GPU acceleration hurts when:

  • Arrays are small (under 50,000 elements for simple ops)
  • Operations are inherently sequential (each step depends on the previous result)
  • You constantly shuttle data between CPU and GPU
  • The computation involves heavy branching (GPU threads diverge and serialize)

Practical Use Cases

Batch Image Processing

Process thousands of images without round-tripping each one back to the CPU:

# Keep data on GPU between operations
gpu_images = upload_batch_to_gpu(image_paths)
gpu_images = apply_gaussian_blur(gpu_images, radius: 5)
gpu_images = resize_all(gpu_images, width: 800, height: 600)
gpu_images = normalize_pixels(gpu_images)
results = download_from_gpu(gpu_images)

Financial Monte Carlo Simulations

Simulating millions of random price paths is embarrassingly parallel:

# Each thread simulates one price path independently
# 10 million paths, 252 trading days each
GPU.monte_carlo_paths(
  initial_price: 100.0,
  volatility: 0.2,
  risk_free_rate: 0.05,
  paths: 10_000_000,
  steps: 252
)

Machine Learning Inference

Load a pre-trained ONNX model and run inference on GPU using a C wrapper around NVIDIA's TensorRT, called from Ruby via FFI. The model stays in GPU memory; only the input/output tensors transfer. If you want to explore ML inference without GPU complexity, our guide on integrating machine learning with Ruby covers CPU-based approaches.

Alternatives to Direct CUDA

Before writing CUDA kernels, consider these options:

  1. PyCall + PyTorch — call Python GPU code from Ruby with pycall gem. Mature ecosystem, minimal CUDA knowledge needed. For a Python-centric take on GPU acceleration, see accelerating LLMs with CUDA and Python.
  2. GPU microservice — run GPU workloads as a separate service (Python/C++) behind an HTTP or gRPC API. Your Ruby app sends data, gets results back.
  3. Numo + OpenBLAS — for matrix math, CPU-optimized BLAS can be surprisingly fast. A 1000x1000 matrix multiply takes ~50ms on a modern CPU with OpenBLAS.
  4. Rust + Magnus — write a Rust extension using the cust crate for CUDA, expose it to Ruby via Magnus. Type-safe and fast.

Conclusion

Ruby can drive CUDA through FFI wrappers. The pattern is always the same: compile your kernels into a shared library, write thin C wrapper functions for kernel launches, and call those wrappers from Ruby.

The integration works best when you have an existing Ruby application with one identifiable bottleneck that involves large-scale parallel computation.

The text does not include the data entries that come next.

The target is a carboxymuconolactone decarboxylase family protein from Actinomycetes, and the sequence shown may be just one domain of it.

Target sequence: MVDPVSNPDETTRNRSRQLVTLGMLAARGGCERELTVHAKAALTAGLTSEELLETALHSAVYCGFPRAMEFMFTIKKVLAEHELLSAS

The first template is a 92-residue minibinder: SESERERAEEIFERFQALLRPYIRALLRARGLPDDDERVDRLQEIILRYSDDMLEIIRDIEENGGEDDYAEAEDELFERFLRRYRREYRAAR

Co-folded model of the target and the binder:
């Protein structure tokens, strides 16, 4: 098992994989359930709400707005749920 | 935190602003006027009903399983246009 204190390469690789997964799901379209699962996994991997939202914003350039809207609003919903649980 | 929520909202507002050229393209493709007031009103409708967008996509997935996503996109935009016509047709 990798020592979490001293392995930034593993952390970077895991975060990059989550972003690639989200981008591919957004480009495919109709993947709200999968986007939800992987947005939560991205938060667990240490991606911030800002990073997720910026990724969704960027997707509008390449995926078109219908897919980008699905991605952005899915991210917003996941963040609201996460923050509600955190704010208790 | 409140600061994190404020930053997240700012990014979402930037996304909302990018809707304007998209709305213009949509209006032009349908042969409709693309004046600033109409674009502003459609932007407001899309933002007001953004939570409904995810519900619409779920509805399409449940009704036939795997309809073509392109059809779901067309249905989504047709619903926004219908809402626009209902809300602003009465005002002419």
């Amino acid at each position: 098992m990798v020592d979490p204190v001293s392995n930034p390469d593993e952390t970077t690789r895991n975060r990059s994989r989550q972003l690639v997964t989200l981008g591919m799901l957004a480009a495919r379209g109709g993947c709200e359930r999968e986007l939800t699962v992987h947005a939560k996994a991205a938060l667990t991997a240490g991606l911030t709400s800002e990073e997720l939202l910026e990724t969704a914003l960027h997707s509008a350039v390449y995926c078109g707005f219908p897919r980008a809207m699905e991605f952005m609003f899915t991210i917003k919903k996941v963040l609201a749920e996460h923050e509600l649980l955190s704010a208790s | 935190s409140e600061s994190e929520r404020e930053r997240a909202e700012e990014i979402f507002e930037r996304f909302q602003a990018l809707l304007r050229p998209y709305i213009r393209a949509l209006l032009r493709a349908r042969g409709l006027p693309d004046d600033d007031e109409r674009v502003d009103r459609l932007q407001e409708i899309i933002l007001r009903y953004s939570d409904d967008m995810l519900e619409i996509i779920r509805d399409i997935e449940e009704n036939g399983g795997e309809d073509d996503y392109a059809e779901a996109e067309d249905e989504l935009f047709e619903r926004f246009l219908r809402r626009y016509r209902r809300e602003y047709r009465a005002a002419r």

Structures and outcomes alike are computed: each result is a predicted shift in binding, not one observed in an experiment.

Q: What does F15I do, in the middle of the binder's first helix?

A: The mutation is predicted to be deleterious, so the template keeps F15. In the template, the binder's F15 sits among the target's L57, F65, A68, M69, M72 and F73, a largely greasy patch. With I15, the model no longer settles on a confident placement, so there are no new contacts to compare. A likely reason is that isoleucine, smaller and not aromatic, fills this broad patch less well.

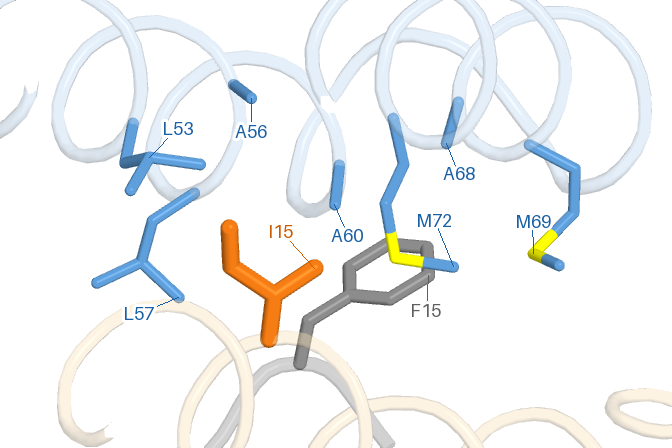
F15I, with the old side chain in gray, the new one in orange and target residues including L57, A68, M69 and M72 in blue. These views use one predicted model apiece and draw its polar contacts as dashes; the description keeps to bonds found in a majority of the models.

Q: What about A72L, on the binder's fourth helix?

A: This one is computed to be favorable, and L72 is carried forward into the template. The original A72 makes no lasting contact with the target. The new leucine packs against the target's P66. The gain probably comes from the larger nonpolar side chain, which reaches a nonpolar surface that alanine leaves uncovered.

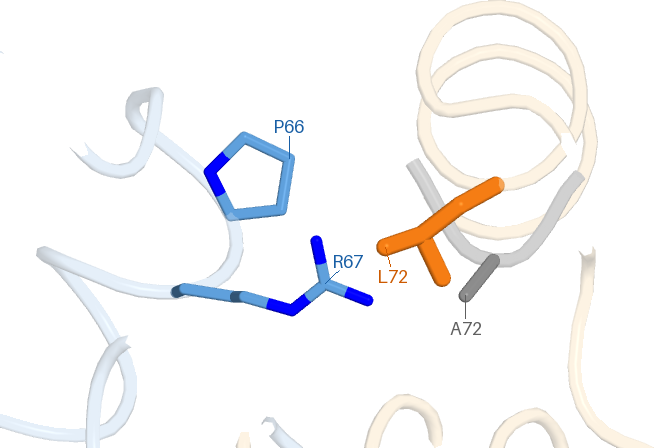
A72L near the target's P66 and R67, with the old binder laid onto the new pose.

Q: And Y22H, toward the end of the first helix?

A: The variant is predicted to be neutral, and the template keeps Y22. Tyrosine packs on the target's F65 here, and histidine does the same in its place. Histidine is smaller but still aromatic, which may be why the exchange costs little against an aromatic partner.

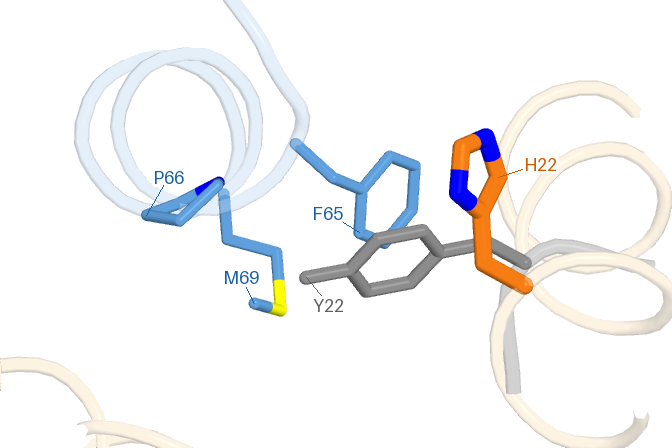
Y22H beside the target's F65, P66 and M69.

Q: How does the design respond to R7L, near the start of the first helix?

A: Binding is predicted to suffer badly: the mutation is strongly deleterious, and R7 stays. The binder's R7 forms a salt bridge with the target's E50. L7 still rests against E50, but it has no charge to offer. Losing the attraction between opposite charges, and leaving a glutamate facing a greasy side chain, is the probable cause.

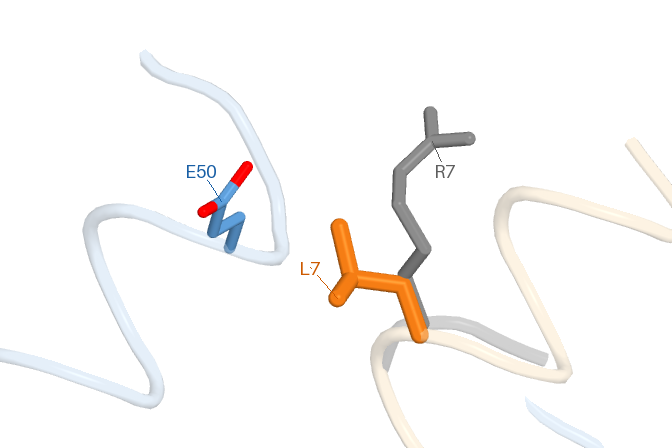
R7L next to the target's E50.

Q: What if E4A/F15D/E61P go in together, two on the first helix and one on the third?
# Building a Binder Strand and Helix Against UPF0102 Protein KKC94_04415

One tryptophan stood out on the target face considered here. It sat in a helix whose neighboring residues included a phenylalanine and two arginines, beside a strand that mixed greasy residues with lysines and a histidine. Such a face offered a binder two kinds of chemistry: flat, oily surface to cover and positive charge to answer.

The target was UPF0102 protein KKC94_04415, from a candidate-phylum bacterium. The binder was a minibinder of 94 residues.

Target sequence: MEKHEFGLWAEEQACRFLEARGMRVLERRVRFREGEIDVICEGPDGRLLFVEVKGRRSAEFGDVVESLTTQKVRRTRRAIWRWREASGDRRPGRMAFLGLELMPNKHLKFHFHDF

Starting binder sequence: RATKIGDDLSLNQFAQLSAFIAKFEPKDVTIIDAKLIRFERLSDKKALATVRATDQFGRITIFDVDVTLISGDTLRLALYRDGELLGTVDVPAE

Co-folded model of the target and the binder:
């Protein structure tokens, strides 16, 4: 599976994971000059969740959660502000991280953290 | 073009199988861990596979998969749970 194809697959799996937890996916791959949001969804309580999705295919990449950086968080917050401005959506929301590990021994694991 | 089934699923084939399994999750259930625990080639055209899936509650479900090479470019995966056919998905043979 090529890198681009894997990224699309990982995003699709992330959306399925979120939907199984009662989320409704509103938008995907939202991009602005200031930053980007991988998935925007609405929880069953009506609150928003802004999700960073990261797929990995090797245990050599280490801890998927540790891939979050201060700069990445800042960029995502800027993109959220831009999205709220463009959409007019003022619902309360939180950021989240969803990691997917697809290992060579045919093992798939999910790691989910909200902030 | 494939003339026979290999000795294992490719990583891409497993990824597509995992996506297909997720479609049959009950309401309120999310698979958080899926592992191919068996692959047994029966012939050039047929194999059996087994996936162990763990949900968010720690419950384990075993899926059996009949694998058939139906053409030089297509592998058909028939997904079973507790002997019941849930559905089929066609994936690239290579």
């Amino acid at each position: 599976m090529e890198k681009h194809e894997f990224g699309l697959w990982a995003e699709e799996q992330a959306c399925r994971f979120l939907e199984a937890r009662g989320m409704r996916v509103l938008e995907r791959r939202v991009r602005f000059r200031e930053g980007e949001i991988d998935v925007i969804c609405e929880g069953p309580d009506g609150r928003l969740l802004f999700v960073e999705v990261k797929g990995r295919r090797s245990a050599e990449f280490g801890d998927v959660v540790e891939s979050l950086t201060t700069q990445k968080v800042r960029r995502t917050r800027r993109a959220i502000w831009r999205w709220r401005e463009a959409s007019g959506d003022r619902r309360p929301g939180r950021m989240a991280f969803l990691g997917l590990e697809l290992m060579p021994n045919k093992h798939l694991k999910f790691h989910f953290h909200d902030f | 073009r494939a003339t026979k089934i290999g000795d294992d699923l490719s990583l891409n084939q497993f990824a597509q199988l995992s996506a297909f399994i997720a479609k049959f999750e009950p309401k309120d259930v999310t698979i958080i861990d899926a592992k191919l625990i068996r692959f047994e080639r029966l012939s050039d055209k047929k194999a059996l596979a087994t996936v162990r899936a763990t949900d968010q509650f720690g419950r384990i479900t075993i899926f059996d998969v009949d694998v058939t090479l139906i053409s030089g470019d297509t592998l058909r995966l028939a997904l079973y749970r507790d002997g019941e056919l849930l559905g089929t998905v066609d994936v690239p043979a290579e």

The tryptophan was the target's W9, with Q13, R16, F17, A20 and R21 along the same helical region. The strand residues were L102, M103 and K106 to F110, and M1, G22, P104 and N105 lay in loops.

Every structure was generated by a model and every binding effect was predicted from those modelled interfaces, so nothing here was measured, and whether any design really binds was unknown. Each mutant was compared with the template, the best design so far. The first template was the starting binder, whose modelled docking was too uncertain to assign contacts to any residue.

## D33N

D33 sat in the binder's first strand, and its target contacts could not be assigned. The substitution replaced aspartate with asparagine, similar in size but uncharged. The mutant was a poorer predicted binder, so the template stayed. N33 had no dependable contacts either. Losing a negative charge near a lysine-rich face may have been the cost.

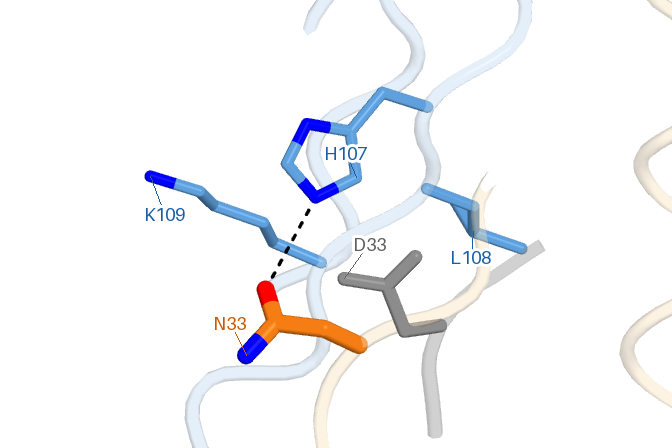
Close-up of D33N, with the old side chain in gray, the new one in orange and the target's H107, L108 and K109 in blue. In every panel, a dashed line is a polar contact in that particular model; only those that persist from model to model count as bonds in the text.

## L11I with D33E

For those cases, a single .cu file and a few FFI bindings can deliver 10-100x speedups on the hot path without rewriting your application.

For new projects where GPU computing is the core requirement, Python or C++ remain better choices. But for adding targeted GPU acceleration to a Ruby system, this approach is practical and production-viable.